The night before I left for Spain in August 2019, I felt furious with myself.
My childhood bedroom looked like a Midwestern tornado had pillaged my closet, bookshelf, and drawers. An overweight suitcase sat at the foot of my bed. I’d find out in a few weeks that I wouldn’t even need half of the shit I packed.
Tucked in my closet were my journals from my whole life. They documented my dreams, one of which would be set in motion the next morning: moving to Spain. These journals, evidence of my past, would stay at home. The last thing I wanted to pack with me was the old me.
This is what I’d wanted, I had thought as I clandestinely prepared my third escape from the United States of America.


I’d spent the past year gathering dollars, diplomas, background checks, apostilles, bank statements, medical certificates, and flight tickets. No one knew that I’d been a flight risk.
And now, moments from embarking on this journey, I was starting to regret it.
“Why am I giving up my comfortable life for a life of uncertainty abroad – again?” I wondered at one in the morning as I tried to sleep. (Who was I kidding? On the night before the international flight of my life, there was no way I was getting any sleep.)
The truth is, I was comfortable.
The problem was, I was comfortable with the mess my life had become.


My life couldn’t have been that bad, right? I had a full-time job at an upscale supermarket. I even had health insurance that sometimes covered everything (and other times, left me and my bank account in shock—“You mean that little cortisone injection at the dermatologist cost how much?!!!”).
It was the easiest, most relaxing, and highest paid job I’d ever had—for work that didn’t even require my shiny and expensive bachelor’s degree.

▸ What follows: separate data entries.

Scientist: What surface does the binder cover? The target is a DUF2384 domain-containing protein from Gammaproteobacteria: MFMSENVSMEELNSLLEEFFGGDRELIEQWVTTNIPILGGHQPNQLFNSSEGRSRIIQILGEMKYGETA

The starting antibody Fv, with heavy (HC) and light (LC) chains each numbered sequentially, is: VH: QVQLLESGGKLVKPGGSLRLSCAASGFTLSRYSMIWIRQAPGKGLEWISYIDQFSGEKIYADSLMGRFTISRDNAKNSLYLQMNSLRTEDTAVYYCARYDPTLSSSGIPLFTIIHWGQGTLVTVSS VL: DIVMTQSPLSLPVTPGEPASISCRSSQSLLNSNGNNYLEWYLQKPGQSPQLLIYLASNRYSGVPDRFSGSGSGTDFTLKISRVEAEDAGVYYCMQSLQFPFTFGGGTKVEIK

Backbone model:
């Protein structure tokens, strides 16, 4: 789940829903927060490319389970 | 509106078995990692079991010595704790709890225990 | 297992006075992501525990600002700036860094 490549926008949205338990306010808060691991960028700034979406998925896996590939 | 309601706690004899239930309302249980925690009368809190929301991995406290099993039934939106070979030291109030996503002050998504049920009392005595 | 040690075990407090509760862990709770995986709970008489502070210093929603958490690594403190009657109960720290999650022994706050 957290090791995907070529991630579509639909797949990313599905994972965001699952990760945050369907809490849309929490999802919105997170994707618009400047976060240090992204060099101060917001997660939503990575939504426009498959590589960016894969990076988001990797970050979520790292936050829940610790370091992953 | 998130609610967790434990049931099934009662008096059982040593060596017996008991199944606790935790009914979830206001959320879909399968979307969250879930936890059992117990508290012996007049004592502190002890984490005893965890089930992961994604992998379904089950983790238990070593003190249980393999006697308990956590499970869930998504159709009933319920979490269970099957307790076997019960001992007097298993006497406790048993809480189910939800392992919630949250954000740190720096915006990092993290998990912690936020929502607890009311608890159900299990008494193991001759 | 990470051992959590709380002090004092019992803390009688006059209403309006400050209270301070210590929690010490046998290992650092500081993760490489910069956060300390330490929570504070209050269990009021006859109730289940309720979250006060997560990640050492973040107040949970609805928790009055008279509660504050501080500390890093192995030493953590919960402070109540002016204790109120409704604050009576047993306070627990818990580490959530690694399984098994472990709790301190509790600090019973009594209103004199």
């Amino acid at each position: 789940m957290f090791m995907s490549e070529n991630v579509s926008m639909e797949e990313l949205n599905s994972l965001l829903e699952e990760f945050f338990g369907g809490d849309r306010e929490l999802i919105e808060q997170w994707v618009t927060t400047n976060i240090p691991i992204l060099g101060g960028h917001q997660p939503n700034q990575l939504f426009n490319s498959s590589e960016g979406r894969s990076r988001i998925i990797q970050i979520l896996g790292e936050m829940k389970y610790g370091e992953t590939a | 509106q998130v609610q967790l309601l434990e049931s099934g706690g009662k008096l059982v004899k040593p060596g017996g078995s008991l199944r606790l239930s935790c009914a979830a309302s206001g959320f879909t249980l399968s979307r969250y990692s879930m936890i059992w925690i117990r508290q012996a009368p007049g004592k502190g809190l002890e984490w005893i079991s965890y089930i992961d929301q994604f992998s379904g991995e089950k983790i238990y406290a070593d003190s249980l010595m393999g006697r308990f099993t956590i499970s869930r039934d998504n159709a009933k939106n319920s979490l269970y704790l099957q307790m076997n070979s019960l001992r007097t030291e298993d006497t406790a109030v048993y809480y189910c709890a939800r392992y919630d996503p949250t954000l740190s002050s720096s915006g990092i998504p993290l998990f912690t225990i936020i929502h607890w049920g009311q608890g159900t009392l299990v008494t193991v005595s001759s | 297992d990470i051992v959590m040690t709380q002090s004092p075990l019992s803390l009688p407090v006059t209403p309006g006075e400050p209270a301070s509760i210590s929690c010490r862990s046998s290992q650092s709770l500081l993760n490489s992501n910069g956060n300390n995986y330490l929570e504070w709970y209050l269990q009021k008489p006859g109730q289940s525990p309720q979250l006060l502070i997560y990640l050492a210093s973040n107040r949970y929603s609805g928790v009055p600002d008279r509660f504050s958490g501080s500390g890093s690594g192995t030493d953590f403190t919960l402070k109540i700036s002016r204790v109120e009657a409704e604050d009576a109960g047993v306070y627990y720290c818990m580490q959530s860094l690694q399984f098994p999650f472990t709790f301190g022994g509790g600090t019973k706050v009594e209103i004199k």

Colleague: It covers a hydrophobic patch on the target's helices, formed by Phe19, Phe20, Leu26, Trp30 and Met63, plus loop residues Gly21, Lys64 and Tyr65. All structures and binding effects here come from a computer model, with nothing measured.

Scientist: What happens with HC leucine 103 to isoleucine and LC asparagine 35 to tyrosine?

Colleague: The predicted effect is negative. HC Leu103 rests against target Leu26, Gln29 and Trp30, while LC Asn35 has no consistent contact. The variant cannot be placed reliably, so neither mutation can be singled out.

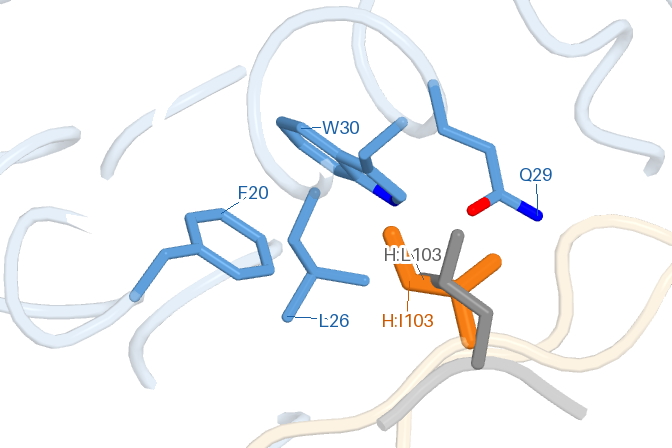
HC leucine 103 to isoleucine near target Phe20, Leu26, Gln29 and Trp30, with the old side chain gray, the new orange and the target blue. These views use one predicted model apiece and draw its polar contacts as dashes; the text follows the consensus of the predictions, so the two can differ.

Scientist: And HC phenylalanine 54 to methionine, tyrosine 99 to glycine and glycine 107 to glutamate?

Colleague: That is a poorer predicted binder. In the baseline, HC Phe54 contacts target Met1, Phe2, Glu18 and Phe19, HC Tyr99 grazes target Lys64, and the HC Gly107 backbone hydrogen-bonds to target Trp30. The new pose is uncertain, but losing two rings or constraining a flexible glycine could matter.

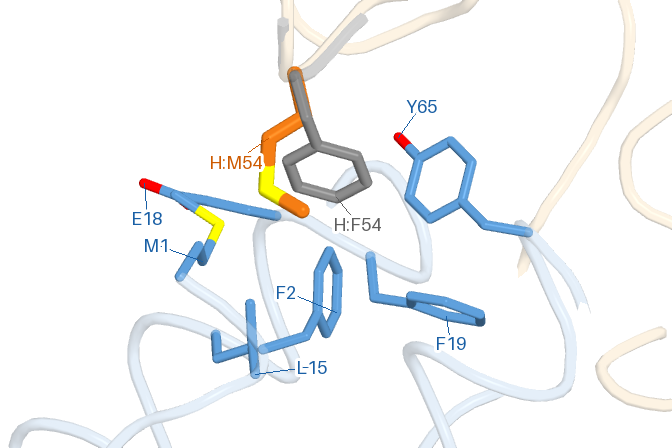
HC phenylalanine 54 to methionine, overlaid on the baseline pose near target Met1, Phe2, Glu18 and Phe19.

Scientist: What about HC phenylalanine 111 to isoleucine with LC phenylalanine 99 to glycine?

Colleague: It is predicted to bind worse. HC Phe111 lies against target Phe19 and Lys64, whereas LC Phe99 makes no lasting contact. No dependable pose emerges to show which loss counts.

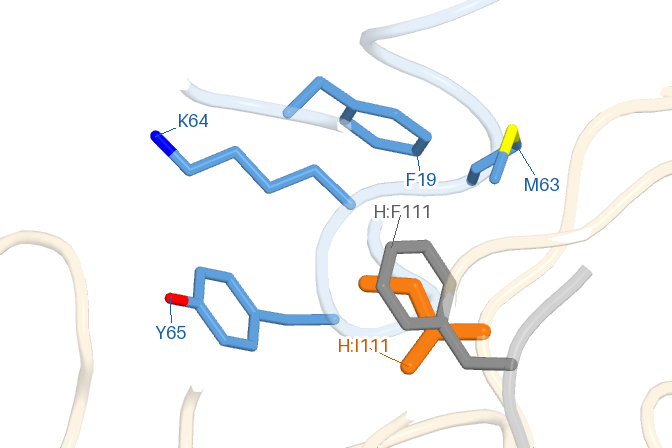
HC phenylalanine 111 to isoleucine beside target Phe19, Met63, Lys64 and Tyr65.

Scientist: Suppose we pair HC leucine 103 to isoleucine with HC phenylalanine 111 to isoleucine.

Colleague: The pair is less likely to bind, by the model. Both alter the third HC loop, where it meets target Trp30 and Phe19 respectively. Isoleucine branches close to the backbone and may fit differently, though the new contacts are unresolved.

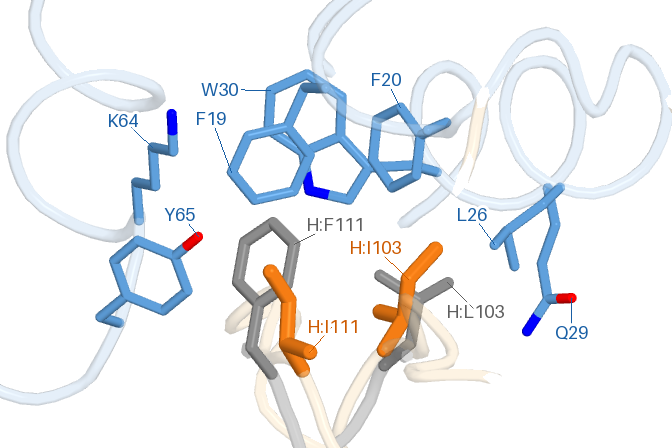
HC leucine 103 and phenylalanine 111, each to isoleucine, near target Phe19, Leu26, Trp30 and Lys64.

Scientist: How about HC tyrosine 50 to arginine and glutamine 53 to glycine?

Managers hinted that I may have had a future in the corporate offices.
But I was not made for a life in corporate. I’d spent years scheming and reeling and manifesting my dreams by the skin of my teeth. My fight would not finish in an office with florescent lighting and polyester swivel chairs.
On top of that, my personal life was a mess. Actually, “mess” is too kind of a word. You know those viral videos that start with “Nothing beats a Jet2 Holiday!”? That upbeat ad music and voiceover and the vacation chaos? The music was my professional life. The video was me internally.


Humans are built to be comfortable, but our souls long for transformation. Too often, we accept misery because it’s predictable. At least we know what to expect.
But if we take a risk toward our happiness, we don’t know what’s going to happen.
We could be happier.
Or just as miserable.
Or worse.
And so, we accept misery for years. It erodes our happiness, our hope, and our dreams over the years. And then we wake up and wonder what happened to our lives. By then, we feel like it’s too late to make a change. So we accept our reality, even though everything looks and feels like bullshit.
That wasn’t going to be me.


Years later, I realized my misery wasn’t a curse, but freedom. Misery motivated me to leave. I was so unhappy I was willing to risk anything for change. And so I did.
The next morning, I said goodbye to Michigan, and to the United States.
I didn’t know I wouldn’t return for five years.